» **Action item**: Look through the listing below, and wherever a line has the string "dashes", pull it out.

» **Data for processing**:
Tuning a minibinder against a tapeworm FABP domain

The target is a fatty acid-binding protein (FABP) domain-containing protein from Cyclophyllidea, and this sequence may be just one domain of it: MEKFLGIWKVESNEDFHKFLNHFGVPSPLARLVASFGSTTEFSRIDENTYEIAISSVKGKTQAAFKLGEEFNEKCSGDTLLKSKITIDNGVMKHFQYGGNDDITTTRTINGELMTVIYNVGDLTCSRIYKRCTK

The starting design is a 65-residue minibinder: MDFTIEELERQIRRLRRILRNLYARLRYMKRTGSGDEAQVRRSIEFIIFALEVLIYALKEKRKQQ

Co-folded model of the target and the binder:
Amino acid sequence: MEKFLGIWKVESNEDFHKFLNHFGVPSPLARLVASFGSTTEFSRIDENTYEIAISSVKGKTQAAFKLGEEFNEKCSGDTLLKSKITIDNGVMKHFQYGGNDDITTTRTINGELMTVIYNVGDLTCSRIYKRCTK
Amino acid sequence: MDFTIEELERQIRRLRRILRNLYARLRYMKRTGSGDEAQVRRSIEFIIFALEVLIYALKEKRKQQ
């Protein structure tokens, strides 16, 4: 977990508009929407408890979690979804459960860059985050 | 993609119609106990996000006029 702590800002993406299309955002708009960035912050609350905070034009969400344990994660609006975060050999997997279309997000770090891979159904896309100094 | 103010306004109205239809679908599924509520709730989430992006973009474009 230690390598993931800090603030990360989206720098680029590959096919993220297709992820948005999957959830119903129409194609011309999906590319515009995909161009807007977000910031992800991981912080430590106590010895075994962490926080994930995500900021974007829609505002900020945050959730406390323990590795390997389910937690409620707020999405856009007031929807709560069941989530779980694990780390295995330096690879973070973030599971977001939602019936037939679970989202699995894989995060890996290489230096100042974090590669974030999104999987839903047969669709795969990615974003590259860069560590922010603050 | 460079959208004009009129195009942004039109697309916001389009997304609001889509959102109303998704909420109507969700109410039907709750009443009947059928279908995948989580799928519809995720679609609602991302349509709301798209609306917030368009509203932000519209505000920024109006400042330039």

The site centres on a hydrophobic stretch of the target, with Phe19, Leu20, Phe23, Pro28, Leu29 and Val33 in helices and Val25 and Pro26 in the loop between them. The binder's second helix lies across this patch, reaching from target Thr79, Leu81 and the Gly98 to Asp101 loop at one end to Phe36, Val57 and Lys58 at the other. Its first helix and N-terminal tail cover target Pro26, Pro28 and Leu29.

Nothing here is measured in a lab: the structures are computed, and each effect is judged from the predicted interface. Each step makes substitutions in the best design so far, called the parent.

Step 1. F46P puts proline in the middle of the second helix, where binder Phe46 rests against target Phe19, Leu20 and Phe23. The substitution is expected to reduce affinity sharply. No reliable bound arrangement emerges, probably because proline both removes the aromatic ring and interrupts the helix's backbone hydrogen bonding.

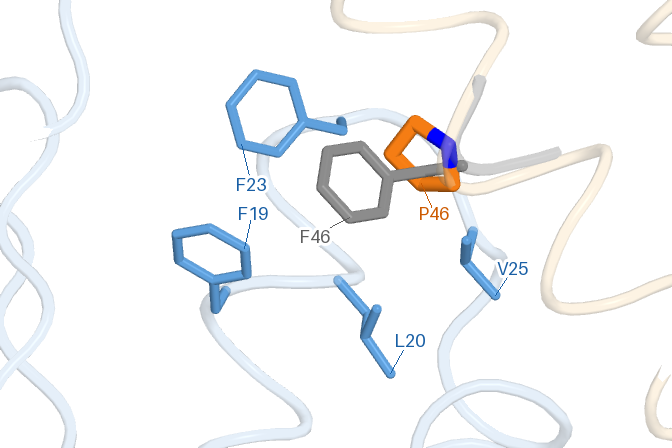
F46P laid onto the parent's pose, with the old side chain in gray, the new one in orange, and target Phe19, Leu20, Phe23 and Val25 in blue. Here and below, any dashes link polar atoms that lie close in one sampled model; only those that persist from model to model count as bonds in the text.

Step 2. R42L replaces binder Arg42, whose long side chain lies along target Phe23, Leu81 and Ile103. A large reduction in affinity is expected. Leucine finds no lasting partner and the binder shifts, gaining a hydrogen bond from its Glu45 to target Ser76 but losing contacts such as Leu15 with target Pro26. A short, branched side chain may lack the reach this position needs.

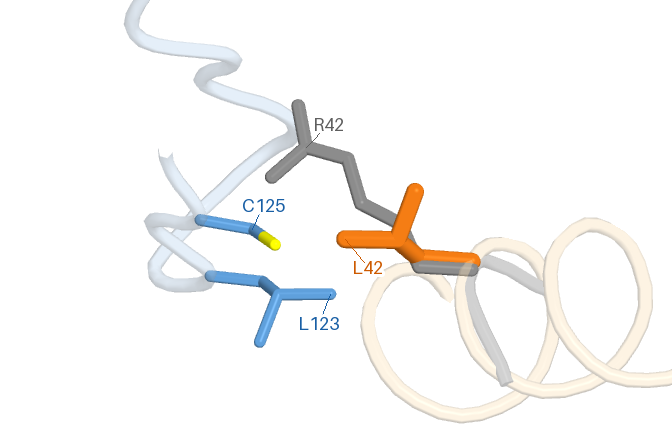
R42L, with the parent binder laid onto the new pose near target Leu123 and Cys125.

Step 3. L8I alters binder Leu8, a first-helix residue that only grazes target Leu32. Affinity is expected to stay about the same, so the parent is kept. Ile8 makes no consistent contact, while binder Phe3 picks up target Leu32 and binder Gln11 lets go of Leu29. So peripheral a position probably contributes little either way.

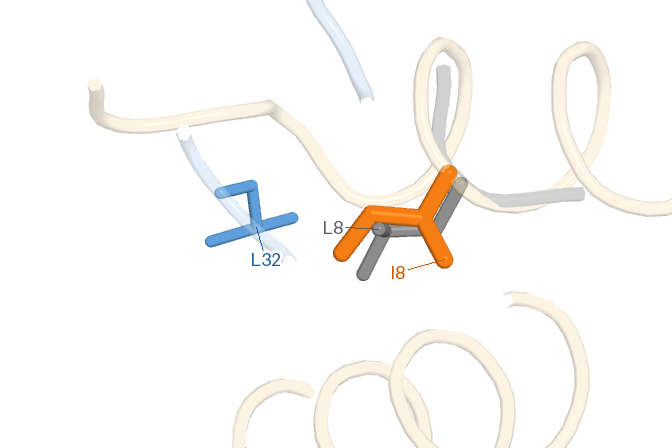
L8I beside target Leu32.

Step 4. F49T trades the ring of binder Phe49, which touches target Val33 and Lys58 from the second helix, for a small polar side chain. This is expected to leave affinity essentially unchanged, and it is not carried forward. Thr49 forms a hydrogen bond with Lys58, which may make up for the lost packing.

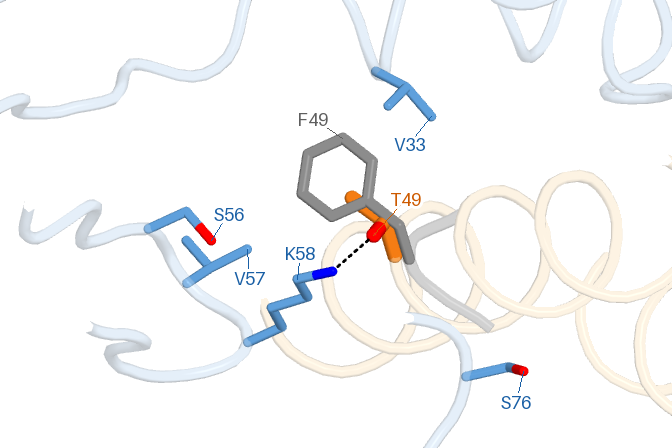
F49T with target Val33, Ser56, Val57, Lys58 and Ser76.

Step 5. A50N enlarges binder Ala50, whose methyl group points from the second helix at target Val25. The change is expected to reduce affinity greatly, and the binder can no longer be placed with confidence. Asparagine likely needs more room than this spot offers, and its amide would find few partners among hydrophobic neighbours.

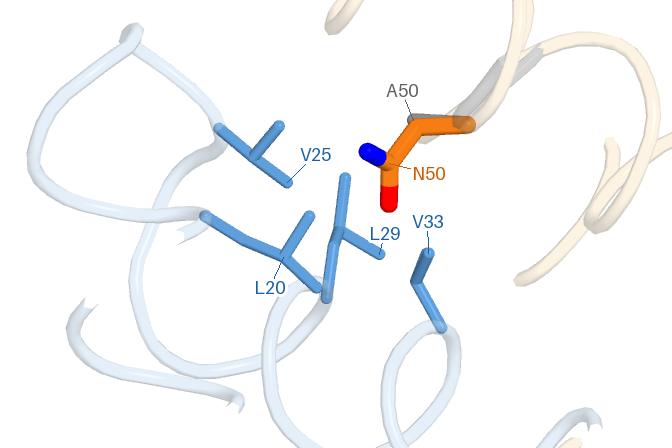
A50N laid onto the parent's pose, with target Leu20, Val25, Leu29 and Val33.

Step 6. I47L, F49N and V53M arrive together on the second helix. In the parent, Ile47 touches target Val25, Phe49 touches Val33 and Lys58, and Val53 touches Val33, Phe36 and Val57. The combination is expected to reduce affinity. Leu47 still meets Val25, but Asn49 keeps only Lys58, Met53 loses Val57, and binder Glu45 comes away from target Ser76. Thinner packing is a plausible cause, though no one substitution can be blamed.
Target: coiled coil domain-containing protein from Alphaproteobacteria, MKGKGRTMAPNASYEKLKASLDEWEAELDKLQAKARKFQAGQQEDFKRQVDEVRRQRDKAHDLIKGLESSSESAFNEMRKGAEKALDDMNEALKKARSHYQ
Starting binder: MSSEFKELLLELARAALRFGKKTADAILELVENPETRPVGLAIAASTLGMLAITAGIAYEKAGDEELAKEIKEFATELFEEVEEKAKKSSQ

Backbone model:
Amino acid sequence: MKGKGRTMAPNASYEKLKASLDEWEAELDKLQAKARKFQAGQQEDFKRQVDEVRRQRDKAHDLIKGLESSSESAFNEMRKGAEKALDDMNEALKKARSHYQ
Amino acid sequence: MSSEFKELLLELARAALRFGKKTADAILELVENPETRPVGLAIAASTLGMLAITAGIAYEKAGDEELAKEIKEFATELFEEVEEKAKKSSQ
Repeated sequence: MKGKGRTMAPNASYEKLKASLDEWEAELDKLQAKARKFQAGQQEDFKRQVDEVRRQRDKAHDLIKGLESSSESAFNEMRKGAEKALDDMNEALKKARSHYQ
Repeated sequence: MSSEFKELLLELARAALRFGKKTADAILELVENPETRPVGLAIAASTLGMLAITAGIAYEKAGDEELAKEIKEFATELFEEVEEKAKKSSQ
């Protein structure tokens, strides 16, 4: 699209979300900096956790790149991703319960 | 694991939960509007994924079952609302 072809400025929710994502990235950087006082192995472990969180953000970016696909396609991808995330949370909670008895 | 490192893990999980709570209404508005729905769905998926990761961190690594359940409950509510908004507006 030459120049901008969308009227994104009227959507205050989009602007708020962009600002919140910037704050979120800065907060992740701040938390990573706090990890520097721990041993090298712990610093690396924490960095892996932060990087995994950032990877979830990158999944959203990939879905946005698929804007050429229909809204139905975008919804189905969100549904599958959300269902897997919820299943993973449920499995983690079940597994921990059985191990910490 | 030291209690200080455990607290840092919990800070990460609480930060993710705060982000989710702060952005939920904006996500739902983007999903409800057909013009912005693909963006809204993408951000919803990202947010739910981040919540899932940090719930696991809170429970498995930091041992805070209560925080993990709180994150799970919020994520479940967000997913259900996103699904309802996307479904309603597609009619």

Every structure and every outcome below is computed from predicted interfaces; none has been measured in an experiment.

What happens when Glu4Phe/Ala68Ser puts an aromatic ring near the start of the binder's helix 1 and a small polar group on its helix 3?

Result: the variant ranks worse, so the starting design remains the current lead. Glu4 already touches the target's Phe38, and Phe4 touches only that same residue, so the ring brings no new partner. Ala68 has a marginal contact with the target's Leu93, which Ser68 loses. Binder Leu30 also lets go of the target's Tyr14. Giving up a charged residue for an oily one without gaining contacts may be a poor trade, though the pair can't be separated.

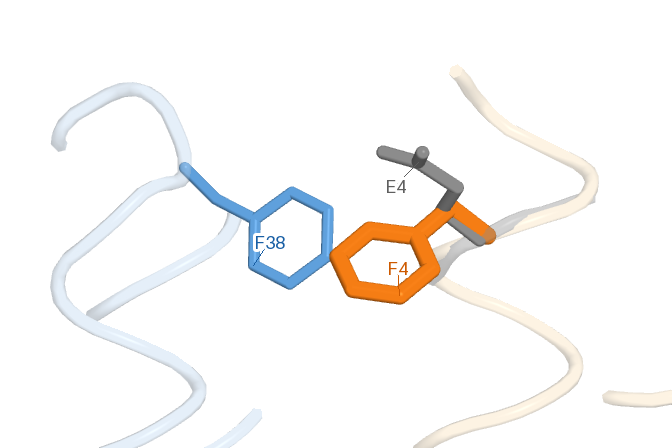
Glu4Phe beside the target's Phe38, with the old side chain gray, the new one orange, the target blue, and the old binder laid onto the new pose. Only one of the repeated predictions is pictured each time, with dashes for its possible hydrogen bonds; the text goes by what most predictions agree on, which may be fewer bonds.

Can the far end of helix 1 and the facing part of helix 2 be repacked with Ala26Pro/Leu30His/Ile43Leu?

» **Reply to the exercise**:
F46P laid onto the parent's pose, with the old side chain in gray, the new one in orange, and target Phe19, Leu20, Phe23 and Val25 in blue. Here and below, any dashes link polar atoms that lie close in one sampled model; only those that persist from model to model count as bonds in the text.
Glu4Phe beside the target's Phe38, with the old side chain gray, the new one orange, the target blue, and the old binder laid onto the new pose. Only one of the repeated predictions is pictured each time, with dashes for its possible hydrogen bonds; the text goes by what most predictions agree on, which may be fewer bonds.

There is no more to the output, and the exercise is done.